Task statement
Reproduce the entries shown below only from the line with "L8N with target" down to the line with "Strand residues F4", keeping both end lines and copying each one exactly.

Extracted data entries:
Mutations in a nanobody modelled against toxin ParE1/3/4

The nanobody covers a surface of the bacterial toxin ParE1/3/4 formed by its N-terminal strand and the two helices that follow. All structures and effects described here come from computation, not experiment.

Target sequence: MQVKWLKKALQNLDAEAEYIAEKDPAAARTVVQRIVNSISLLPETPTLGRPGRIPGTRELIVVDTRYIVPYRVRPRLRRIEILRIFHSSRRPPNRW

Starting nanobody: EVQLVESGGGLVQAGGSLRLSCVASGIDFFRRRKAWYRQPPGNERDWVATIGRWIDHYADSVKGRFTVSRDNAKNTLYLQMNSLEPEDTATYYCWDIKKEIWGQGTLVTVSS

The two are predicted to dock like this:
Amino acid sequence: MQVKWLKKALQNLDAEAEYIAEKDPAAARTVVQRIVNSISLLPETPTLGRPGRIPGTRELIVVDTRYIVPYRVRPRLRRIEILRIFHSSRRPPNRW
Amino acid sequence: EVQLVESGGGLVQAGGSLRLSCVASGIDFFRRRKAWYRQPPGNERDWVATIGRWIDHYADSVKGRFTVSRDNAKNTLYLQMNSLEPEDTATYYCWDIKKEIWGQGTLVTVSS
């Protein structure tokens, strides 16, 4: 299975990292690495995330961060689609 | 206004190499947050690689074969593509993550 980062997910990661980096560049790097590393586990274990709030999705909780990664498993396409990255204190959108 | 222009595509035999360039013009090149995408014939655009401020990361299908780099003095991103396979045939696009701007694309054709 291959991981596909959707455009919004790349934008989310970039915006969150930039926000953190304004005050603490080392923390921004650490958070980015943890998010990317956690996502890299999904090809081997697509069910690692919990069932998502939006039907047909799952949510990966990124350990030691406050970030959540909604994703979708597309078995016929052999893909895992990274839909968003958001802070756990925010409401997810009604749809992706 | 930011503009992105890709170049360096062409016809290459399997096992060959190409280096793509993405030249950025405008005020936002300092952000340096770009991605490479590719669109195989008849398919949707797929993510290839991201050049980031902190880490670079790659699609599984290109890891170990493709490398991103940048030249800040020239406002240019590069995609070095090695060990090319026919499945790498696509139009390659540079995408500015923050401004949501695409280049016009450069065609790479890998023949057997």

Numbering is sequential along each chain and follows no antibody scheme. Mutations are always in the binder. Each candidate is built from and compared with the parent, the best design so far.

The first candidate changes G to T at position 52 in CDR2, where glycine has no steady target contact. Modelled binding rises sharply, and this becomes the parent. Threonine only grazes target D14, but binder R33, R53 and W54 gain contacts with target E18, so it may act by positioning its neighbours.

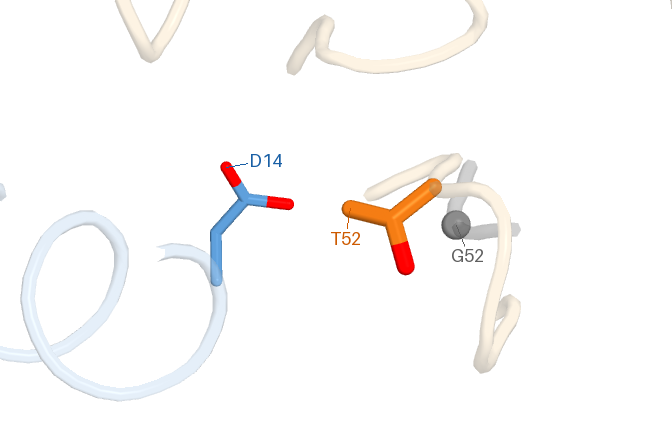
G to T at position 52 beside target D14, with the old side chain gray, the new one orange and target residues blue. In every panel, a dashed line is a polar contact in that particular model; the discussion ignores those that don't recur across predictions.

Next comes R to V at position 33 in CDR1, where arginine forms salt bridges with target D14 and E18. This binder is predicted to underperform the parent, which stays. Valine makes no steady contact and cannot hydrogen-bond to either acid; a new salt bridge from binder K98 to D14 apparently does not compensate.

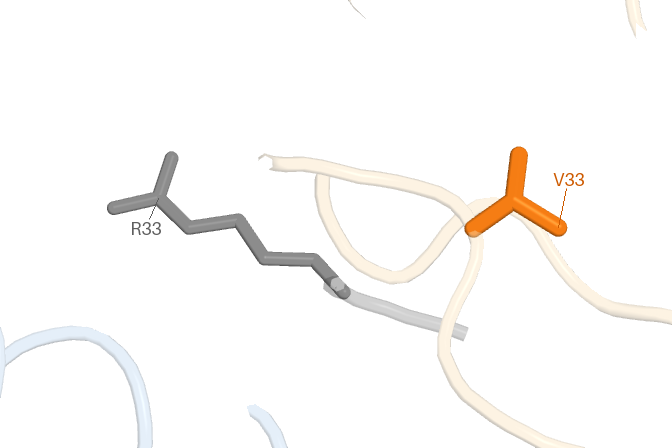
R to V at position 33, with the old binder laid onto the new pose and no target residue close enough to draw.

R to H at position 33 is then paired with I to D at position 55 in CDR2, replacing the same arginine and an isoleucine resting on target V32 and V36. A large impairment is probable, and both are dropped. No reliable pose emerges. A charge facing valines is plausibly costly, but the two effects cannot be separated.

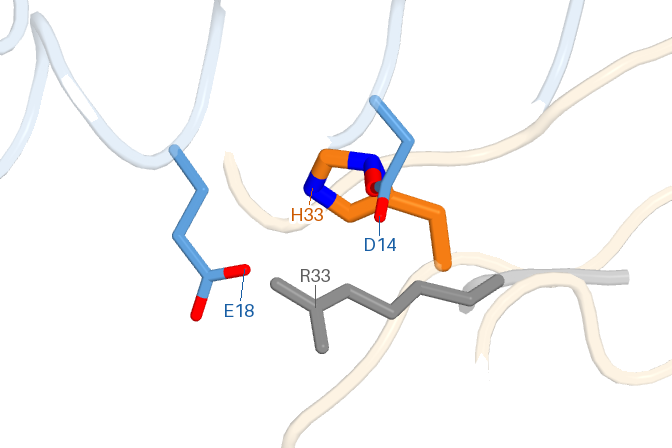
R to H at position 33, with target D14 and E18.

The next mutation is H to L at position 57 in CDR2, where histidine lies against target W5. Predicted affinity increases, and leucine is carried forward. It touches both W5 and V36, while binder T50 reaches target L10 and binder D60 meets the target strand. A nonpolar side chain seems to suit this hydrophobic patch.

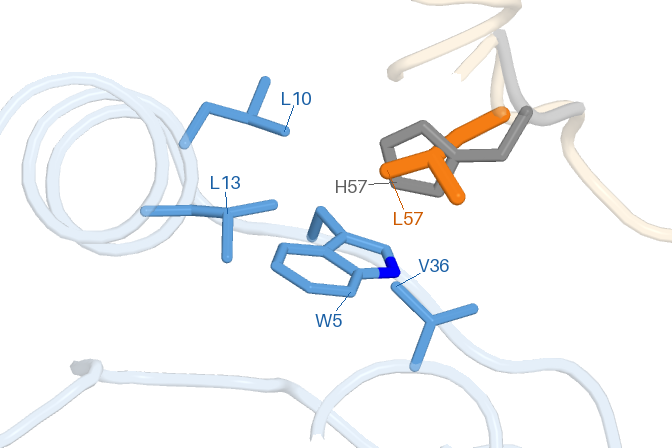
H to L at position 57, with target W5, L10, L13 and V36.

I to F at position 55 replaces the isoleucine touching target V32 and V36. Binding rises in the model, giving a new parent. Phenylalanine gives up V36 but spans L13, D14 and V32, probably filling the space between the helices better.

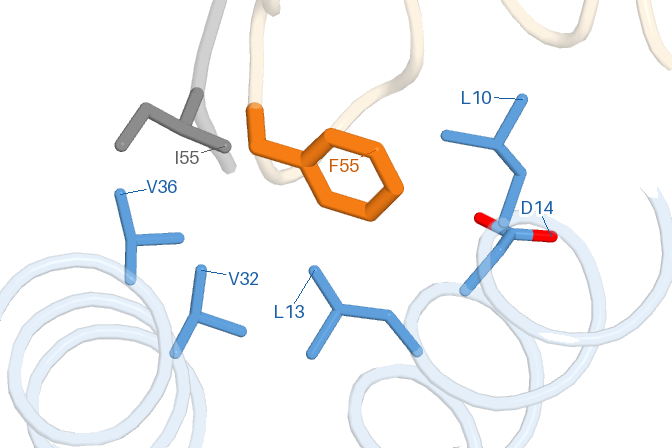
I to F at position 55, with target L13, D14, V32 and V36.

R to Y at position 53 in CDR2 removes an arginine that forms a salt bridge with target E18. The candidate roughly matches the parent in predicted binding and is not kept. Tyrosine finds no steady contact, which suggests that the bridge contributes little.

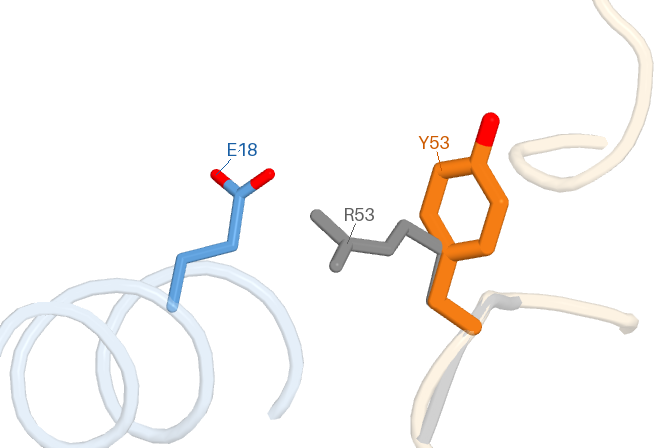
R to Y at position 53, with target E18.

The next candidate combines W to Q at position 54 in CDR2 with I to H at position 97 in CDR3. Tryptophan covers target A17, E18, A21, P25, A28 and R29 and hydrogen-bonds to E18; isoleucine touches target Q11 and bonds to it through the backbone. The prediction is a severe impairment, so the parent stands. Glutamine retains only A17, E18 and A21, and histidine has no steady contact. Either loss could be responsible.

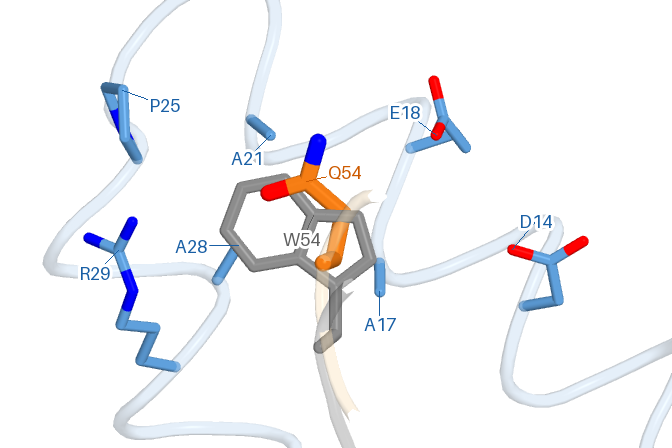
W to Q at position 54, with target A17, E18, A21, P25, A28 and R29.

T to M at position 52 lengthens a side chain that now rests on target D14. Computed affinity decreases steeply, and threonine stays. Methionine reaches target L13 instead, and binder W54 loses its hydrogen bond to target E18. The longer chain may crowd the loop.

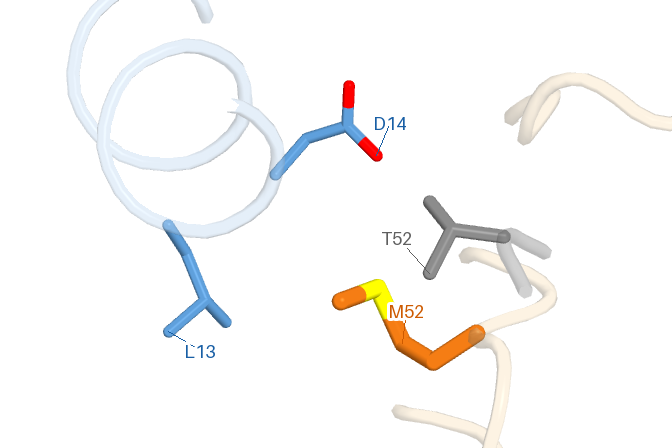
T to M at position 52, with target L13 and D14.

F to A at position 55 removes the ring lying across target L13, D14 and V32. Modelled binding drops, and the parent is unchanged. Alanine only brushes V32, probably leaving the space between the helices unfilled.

...

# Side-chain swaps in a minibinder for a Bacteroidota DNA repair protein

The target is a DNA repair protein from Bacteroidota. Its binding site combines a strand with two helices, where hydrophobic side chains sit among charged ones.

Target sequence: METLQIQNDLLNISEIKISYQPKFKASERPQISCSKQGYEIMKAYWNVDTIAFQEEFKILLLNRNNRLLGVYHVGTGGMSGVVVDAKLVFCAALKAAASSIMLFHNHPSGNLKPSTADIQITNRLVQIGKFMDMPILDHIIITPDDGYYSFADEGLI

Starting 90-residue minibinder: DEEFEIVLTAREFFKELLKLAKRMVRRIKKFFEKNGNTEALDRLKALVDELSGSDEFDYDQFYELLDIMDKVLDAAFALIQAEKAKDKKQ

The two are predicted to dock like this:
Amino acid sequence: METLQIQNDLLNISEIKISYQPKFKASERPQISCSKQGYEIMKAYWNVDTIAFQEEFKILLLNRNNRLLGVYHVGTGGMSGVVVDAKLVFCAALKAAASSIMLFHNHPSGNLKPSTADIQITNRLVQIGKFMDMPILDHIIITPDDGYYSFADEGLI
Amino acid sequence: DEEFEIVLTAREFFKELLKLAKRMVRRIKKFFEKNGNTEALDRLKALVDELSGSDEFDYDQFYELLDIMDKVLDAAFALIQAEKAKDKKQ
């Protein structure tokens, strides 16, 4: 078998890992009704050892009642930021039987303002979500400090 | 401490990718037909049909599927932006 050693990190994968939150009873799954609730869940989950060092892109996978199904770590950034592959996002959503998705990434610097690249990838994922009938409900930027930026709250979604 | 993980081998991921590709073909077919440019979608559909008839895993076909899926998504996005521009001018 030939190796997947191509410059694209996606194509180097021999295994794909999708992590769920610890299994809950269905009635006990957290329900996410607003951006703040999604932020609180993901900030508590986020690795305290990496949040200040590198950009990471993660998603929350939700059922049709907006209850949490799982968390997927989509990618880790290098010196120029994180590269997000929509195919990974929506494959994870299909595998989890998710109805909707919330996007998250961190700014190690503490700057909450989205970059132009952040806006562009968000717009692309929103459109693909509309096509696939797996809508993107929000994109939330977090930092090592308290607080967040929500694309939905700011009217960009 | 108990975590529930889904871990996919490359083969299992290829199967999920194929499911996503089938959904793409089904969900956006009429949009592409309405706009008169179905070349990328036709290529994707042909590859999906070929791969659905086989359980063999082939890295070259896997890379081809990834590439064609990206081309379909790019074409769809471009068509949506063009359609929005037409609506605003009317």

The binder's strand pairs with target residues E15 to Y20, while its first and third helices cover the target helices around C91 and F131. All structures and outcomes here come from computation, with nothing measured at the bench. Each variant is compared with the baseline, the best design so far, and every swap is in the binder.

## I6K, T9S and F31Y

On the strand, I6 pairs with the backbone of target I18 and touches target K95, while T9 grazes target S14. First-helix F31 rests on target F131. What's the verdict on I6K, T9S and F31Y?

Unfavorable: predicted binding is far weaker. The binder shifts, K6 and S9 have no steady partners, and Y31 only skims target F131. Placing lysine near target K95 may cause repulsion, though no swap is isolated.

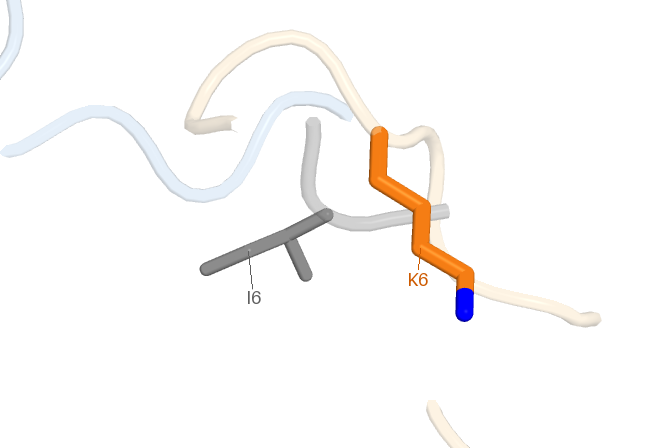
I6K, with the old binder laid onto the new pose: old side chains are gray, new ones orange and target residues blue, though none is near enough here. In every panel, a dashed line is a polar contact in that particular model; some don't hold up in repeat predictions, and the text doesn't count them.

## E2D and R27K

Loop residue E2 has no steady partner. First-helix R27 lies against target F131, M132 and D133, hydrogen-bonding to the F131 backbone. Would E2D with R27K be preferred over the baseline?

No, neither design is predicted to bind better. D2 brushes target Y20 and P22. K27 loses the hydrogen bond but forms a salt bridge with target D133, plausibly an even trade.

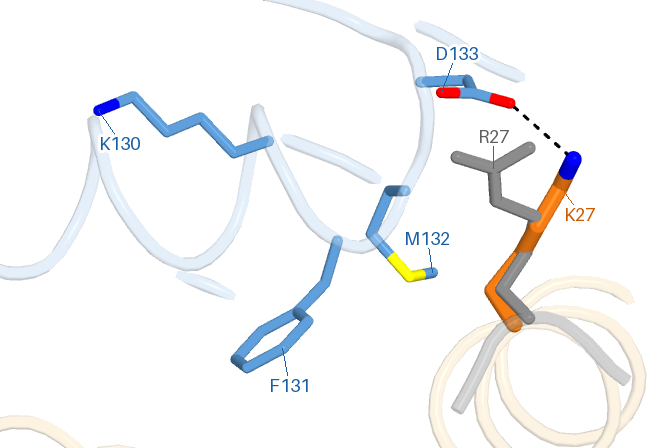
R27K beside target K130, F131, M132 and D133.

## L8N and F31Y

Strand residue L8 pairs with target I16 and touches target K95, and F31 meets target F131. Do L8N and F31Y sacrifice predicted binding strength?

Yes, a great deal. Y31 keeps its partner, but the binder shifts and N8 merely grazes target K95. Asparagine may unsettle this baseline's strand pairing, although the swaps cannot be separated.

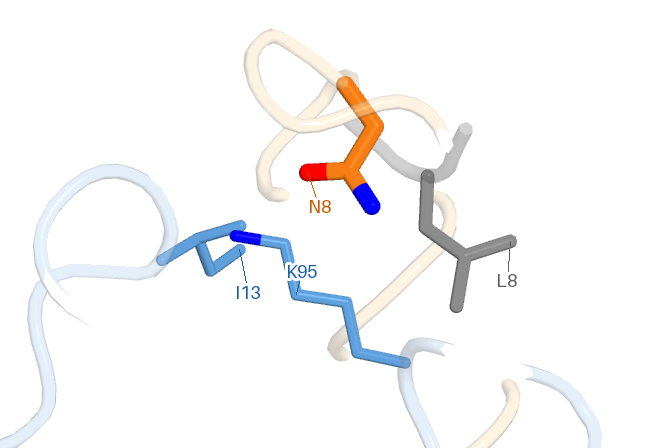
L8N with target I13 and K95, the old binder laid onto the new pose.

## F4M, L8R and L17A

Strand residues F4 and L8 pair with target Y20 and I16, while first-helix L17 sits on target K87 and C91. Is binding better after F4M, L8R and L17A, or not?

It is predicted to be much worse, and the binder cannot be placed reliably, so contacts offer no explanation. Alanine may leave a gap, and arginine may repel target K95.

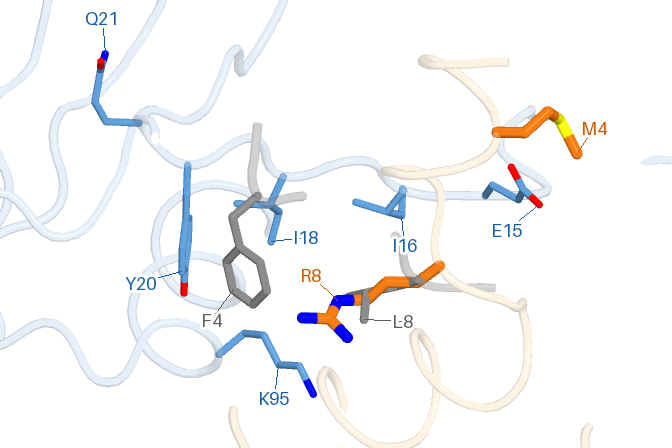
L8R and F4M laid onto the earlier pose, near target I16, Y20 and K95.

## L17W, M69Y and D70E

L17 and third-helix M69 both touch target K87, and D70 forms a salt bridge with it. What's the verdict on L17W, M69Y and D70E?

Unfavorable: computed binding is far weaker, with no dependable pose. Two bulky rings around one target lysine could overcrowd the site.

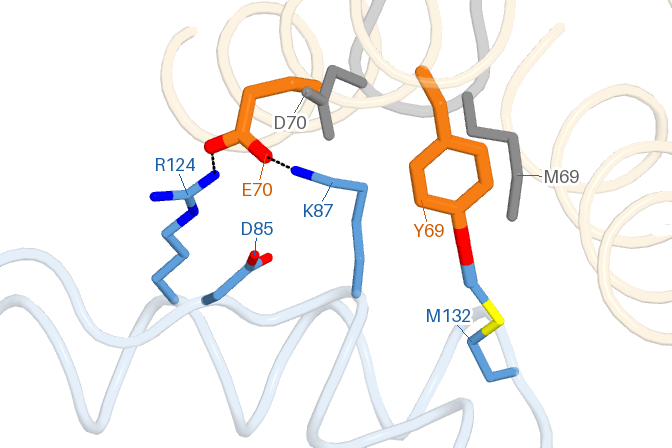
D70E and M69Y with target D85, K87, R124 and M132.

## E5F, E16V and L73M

--

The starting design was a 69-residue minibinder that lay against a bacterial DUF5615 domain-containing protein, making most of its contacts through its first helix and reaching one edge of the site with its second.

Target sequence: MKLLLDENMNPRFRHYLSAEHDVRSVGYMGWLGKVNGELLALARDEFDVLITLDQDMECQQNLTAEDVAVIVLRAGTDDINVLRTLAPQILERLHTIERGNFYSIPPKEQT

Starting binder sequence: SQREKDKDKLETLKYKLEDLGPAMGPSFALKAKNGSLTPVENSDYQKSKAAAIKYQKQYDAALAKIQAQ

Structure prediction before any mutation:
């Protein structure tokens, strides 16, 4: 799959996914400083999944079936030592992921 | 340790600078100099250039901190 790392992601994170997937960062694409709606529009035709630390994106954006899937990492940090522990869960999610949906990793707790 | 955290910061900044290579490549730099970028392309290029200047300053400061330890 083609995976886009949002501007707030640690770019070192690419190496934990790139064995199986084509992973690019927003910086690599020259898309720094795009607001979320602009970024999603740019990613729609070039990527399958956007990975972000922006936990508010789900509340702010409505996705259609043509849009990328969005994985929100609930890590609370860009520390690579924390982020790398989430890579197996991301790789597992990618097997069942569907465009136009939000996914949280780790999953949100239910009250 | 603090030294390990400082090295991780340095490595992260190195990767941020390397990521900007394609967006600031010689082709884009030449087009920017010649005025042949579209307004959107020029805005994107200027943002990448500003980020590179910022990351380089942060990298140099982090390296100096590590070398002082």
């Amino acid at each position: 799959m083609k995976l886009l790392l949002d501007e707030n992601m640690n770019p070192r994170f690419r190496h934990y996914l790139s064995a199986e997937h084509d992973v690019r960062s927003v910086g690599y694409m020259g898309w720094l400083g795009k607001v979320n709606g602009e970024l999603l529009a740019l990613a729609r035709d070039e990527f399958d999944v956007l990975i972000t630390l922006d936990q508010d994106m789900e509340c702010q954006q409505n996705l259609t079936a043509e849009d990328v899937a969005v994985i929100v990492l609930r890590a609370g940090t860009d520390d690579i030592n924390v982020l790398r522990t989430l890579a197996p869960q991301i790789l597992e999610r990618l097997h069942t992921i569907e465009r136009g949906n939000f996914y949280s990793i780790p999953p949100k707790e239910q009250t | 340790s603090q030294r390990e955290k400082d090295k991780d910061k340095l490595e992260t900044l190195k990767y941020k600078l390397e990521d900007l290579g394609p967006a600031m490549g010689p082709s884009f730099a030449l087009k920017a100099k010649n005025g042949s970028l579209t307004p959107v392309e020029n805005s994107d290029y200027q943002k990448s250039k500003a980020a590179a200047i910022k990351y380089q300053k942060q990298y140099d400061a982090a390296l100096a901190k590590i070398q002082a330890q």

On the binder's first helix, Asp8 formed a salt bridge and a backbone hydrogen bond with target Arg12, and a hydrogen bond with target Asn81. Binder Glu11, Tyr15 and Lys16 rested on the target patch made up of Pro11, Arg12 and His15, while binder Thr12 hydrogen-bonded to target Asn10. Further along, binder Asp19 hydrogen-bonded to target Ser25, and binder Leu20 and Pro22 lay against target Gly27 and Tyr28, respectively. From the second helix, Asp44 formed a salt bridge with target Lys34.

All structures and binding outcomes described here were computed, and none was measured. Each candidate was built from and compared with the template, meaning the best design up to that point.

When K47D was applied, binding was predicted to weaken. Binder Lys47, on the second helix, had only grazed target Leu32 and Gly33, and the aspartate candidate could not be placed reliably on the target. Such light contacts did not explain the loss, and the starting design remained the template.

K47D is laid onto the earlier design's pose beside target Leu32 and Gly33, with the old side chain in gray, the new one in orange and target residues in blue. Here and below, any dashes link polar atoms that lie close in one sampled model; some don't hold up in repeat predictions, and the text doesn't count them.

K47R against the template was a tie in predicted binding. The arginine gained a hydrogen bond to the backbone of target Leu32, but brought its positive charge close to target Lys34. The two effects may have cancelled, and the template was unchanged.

Exercise response
L8N with target I13 and K95, the old binder laid onto the new pose.

## F4M, L8R and L17A

Strand residues F4 and L8 pair with target Y20 and I16, while first-helix L17 sits on target K87 and C91. Is binding better after F4M, L8R and L17A, or not?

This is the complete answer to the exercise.